March 13 – LaLiga’s Sevilla have agreed a 10-year refinancing valued at €108 million. This club said the new money will provide long-term stability following a period of post-COVID losses, and empower the execution its strategic plan with “full effectiveness”.
The agreement gives the club short-term liquidity without having to turn to capital increases or monetise through the sale of club businesses or assets (the so-called ‘financial levers’ that FC Barcelona have used to stay solvent).
The money was secured at what has been described as ‘an extraordinarily reasonable cost’, and is in addition to other loans the club already has in place.
“It is a coherent and appropriate solution, which allows us to face the coming years with full guarantees,” said José María del Nido Carrasco, president of Sevilla FC.
The money raise was led by Goldman Sachs and advised by MA Abogados and Bibium Capital, and DLA Piper on behalf of the investors. LaLiga has rubber-stamped the agreement.
Sevilla finances took a hit due to Covid, with estimated losses of €75 million over the affected years. This setback occurred alongside record-high investments in the sporting side, notably with the first-team wage bill surpassing €200 million in the 2022/23 season, facilitating their remarkable Europa League track record, winning the title in that season
In a bid to recover, the club has devised a financial roadmap aimed at achieving profitability in the upcoming seasons. Emphasising the importance of financial stability, the club aims to bolster its economic strength. A spokesperson said: “We are committed to a clear and reliable plan that prioritizes creating a competitive and balanced squad with substantial growth potential and financial returns, aligning with a successful model that has served us well in the past.”
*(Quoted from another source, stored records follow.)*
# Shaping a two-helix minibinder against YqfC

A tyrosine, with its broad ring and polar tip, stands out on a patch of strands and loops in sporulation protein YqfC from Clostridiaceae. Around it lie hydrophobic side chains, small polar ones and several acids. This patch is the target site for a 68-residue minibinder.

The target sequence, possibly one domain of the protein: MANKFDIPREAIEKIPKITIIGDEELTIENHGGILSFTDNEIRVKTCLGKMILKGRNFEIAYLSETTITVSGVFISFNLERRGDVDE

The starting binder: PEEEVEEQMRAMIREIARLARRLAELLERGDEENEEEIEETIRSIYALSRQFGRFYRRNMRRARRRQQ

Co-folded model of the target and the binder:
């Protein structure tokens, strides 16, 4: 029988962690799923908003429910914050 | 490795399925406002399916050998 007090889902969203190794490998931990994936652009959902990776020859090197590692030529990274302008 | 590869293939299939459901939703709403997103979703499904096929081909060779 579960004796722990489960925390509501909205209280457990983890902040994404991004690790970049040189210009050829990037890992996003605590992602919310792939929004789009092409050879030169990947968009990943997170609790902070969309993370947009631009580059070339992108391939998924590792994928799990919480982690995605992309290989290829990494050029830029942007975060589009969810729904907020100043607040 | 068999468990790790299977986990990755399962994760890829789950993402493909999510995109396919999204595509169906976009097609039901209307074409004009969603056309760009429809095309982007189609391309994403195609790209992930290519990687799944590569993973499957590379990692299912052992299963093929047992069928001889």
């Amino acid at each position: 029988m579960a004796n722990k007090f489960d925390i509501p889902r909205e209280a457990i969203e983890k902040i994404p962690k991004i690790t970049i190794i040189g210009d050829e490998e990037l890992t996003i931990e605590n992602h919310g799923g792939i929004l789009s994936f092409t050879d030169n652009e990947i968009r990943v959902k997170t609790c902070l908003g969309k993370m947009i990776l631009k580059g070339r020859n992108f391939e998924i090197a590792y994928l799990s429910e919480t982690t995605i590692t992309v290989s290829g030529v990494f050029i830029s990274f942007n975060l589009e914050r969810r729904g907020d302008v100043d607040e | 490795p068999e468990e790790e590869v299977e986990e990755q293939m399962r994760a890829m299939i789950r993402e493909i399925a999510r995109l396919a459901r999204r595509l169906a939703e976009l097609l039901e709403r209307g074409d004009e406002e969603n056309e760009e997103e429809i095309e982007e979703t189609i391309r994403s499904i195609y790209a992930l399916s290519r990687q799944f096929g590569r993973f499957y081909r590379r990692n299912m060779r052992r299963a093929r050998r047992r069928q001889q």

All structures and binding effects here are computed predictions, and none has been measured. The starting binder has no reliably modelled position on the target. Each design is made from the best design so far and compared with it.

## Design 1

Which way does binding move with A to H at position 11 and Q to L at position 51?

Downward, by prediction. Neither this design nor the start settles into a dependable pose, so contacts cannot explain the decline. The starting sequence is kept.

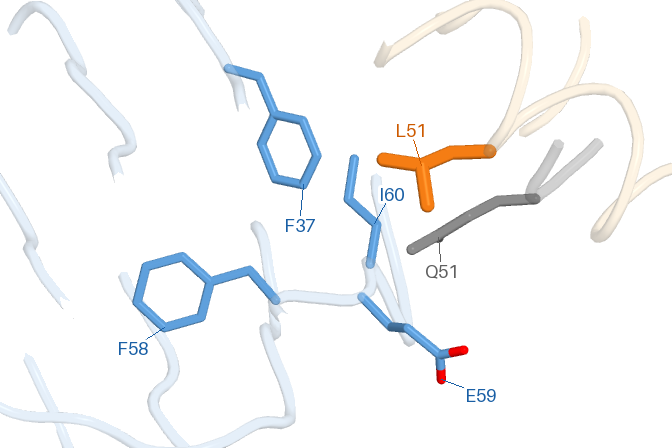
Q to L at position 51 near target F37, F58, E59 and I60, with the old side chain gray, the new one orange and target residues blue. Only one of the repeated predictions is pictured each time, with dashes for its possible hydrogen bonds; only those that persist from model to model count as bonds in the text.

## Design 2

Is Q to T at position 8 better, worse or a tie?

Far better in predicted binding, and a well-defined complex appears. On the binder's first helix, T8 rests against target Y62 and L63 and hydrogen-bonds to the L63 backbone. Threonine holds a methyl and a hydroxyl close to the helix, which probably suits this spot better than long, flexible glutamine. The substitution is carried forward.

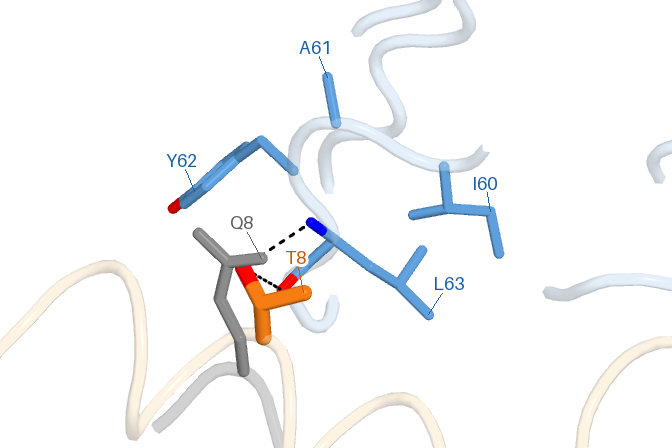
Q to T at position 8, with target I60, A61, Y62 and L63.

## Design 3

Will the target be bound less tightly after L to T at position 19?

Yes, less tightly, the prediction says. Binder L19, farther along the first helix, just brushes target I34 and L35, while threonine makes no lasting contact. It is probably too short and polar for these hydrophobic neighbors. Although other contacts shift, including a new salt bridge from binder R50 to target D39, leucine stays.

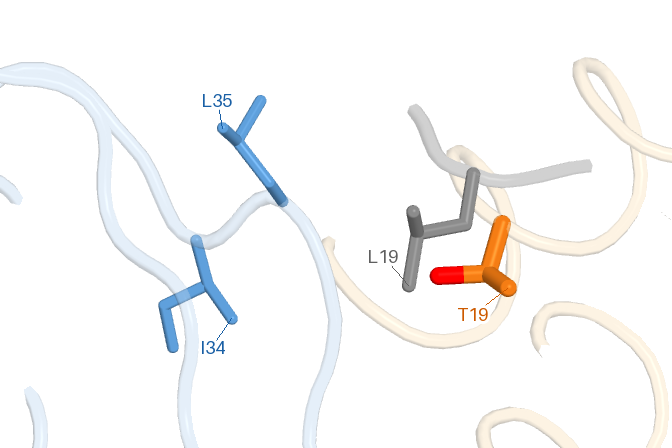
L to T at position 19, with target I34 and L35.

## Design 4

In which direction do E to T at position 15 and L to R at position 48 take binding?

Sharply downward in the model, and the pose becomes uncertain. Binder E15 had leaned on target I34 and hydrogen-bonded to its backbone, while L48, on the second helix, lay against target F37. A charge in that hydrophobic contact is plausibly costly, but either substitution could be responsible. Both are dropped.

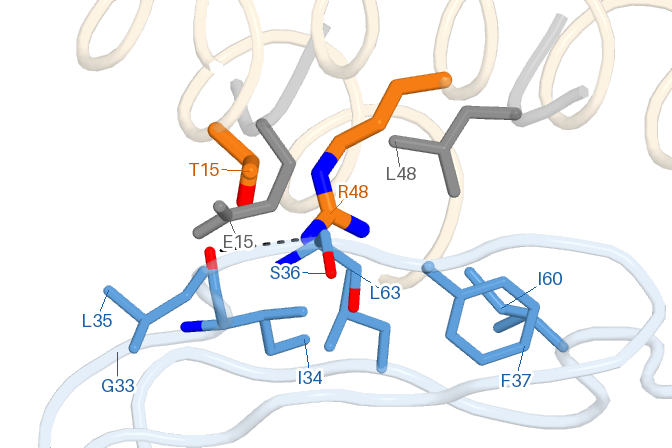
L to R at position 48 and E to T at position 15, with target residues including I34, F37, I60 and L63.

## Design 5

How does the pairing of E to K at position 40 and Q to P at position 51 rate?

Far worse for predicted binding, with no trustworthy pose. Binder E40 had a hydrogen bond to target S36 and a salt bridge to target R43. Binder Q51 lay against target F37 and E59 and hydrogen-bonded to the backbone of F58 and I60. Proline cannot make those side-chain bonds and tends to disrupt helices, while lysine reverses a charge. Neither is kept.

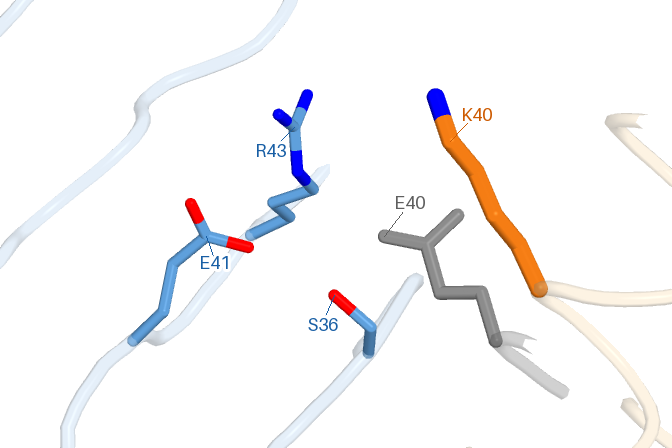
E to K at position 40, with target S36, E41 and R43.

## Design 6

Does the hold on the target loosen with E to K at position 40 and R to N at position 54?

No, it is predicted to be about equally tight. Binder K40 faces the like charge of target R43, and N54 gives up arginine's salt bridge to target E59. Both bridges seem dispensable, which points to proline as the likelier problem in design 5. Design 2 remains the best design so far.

In their official announcement, the club said: “On Tuesday, we signed an agreement that will guarantee financial stability in the short and long term.
“This will be a crucial part of ensuring the success of our strategic plan. In terms of this funding, the club has been given a favourable investment grade rating, putting us at the same level as the biggest European institutions.”
Sevilla are enduring a tough season, having been dumped out of the Champions League in the group stages and currently hovering just six points above a relegation position in LaLiga. They play equally-struggling Celta Vigo on Sunday.